Me lo ritrovai poco dopo sulla porta del bagno.
"Tutto bene?" Rimasi sorpresa dalla sua sollecitudine.
"Sto bene, tranquillo, mi rimetto in sesto. Mi dispiace." Ero indecisa e in colpa di averlo spaventato. "Credo avrai capito cosa mi è successo e perché..."
Abbassai la testa incapace di aggiungere altro. Tremavo, lui non esitò, mi prese il viso fra le mani, un gesto inusuale, poco nelle sue corde.
"Non mi devi spiegazioni, prenditi il tuo tempo Laura, so che hai sofferto molto per dei bastardi."
Annuii senza fiatare, godendomi il calore che mi davano le sue dita delicate, mi fissò teneramente, i suoi occhi grigi mi scioglievano dentro. In quel momento gli accordai tutta la mia fiducia, era la prima volta che lo facevo.

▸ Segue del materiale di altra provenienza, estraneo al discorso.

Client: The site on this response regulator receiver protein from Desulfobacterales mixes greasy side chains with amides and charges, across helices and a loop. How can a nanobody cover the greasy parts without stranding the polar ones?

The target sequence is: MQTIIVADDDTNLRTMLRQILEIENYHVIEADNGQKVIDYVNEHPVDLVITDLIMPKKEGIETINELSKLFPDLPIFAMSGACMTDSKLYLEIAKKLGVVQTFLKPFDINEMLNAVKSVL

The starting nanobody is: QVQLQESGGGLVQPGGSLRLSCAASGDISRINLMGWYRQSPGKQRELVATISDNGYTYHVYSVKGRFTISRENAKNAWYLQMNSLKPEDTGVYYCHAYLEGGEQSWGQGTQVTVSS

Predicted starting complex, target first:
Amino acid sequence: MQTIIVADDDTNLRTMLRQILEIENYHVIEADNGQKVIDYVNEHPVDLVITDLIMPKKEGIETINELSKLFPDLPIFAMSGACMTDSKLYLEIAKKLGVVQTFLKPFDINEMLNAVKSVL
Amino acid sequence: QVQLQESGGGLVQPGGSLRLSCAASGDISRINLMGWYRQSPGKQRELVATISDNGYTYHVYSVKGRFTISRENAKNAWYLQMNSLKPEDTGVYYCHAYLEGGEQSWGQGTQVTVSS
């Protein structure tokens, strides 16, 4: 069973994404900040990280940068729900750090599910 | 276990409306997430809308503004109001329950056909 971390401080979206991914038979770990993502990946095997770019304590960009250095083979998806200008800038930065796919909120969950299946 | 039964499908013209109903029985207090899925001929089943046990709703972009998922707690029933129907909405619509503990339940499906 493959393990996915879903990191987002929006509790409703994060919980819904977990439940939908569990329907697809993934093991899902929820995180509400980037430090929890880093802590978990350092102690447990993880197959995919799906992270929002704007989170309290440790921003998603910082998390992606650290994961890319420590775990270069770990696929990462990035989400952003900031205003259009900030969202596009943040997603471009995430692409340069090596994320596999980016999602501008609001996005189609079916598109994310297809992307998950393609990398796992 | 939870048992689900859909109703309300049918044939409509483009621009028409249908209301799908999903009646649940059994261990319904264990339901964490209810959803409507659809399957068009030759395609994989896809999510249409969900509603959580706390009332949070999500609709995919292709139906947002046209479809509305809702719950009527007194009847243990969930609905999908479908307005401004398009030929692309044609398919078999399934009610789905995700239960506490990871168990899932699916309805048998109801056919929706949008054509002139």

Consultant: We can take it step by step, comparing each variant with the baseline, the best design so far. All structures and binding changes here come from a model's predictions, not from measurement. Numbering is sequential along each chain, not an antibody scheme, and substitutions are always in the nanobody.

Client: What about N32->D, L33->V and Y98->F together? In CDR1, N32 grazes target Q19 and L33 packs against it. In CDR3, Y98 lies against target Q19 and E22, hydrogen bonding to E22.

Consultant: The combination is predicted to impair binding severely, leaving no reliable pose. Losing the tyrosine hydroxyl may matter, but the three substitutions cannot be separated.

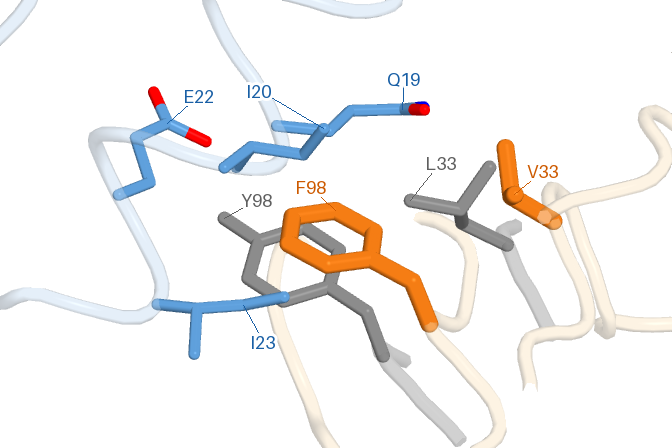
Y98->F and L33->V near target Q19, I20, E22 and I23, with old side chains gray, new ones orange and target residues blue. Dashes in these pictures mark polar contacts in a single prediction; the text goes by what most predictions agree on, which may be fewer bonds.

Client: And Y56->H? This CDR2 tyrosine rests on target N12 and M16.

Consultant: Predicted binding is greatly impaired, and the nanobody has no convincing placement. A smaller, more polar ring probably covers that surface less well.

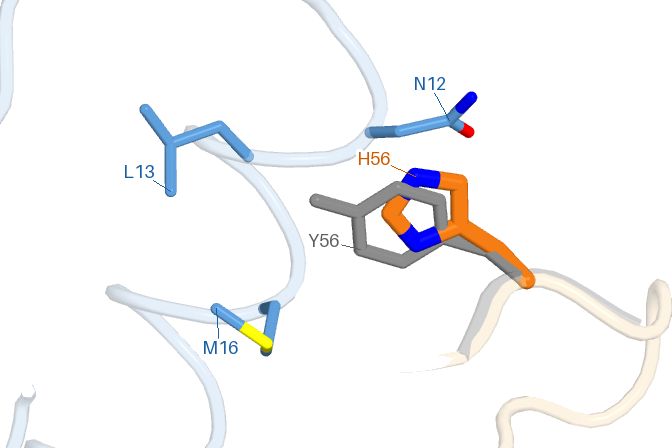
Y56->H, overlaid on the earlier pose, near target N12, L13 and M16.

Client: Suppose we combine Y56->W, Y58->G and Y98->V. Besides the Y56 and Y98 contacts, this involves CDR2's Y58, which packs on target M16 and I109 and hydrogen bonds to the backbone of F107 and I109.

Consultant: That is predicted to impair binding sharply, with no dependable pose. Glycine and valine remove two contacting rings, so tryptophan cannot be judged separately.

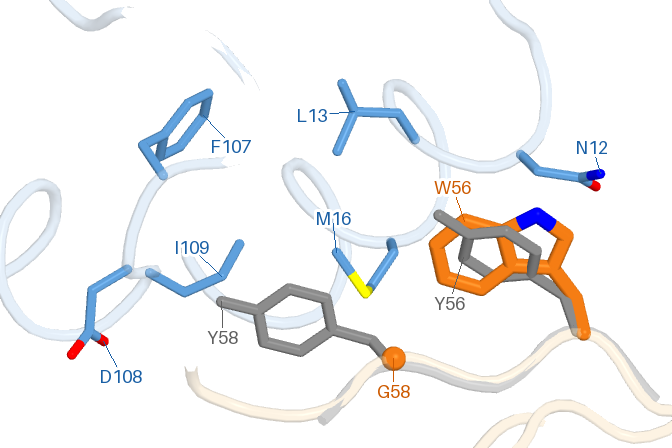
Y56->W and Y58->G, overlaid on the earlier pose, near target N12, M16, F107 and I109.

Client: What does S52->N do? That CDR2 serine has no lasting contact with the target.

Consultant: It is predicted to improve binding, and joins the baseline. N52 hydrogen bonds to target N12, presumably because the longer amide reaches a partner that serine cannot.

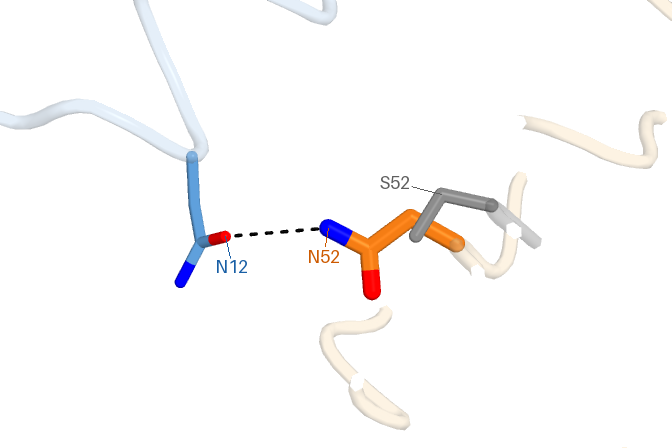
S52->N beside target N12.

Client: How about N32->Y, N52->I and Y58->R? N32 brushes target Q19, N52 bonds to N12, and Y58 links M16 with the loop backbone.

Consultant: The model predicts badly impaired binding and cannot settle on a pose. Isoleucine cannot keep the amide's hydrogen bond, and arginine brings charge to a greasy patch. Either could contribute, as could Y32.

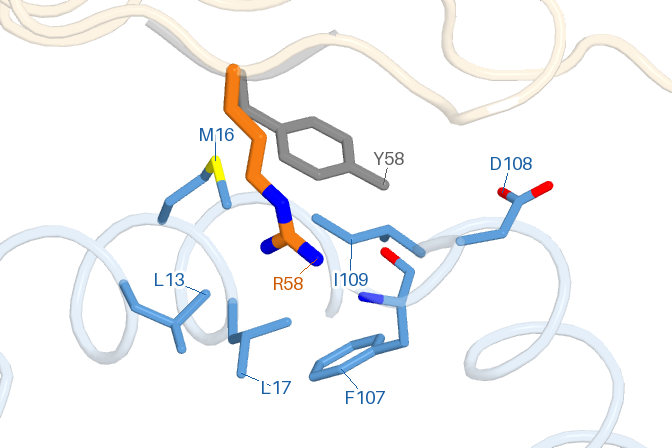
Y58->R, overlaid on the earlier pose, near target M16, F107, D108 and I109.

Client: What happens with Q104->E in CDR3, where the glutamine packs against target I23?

"Per me non cambia nulla, Laura. Stai tranquilla su questo." Mi confermò che aveva percepito l'abuso che avevo subito.
Lasciò la presa, fece un mezzo sorriso, lisciò le tasche della giacca, si girò e tornò al suo ufficio. Ma avevo intravisto i suoi occhi lucidi.
"Grazie." Biascicai, lui alzò la mano senza voltarsi.
Ripresi a lavorare al minimo, piena di dubbi. Alcuni riguardavano la mia reazione al buio, altri la strana deviazione che stava prendendo il mio rapporto con Holmes. Fui confusa e irritata, sbagliai i reperti, li catalogai senza riflettere.
Pochi minuti dopo lui ricevette una telefonata, indossò il cappotto elegante, si avvicinò alla mia scrivania, si assicurò ancora che stessi bene.
"Questo è il mio numero riservato Lorenzi, se sei in difficoltà chiamami." Non feci in tempo a dire nulla, se ne andò afferrando il suo amato ombrello.
Apprezzai molto il suo gesto, sapevo che non dava facilmente il suo numero privato.
Rimasi da sola in laboratorio, nel silenzio assoluto.
Ero certa che avesse intuito dello stupro che avevo subìto in Italia. Quell'abuso impietoso che mi avevano riservato gli assassini dei miei genitori, chiusa in quella stanza buia che puzzava di morte e violenza.
La giovane donna che ero diventata, la studentessa modello piena di aspettative, era morta insieme ai Lorenzi.
Non avevo più cercato affetto in un uomo e mi mantenevo distante da qualsiasi rapporto di coppia. Per me l'amore non esisteva, l'avevo sempre evitato temendo di non riuscire a superare il trauma. Almeno fino a ora.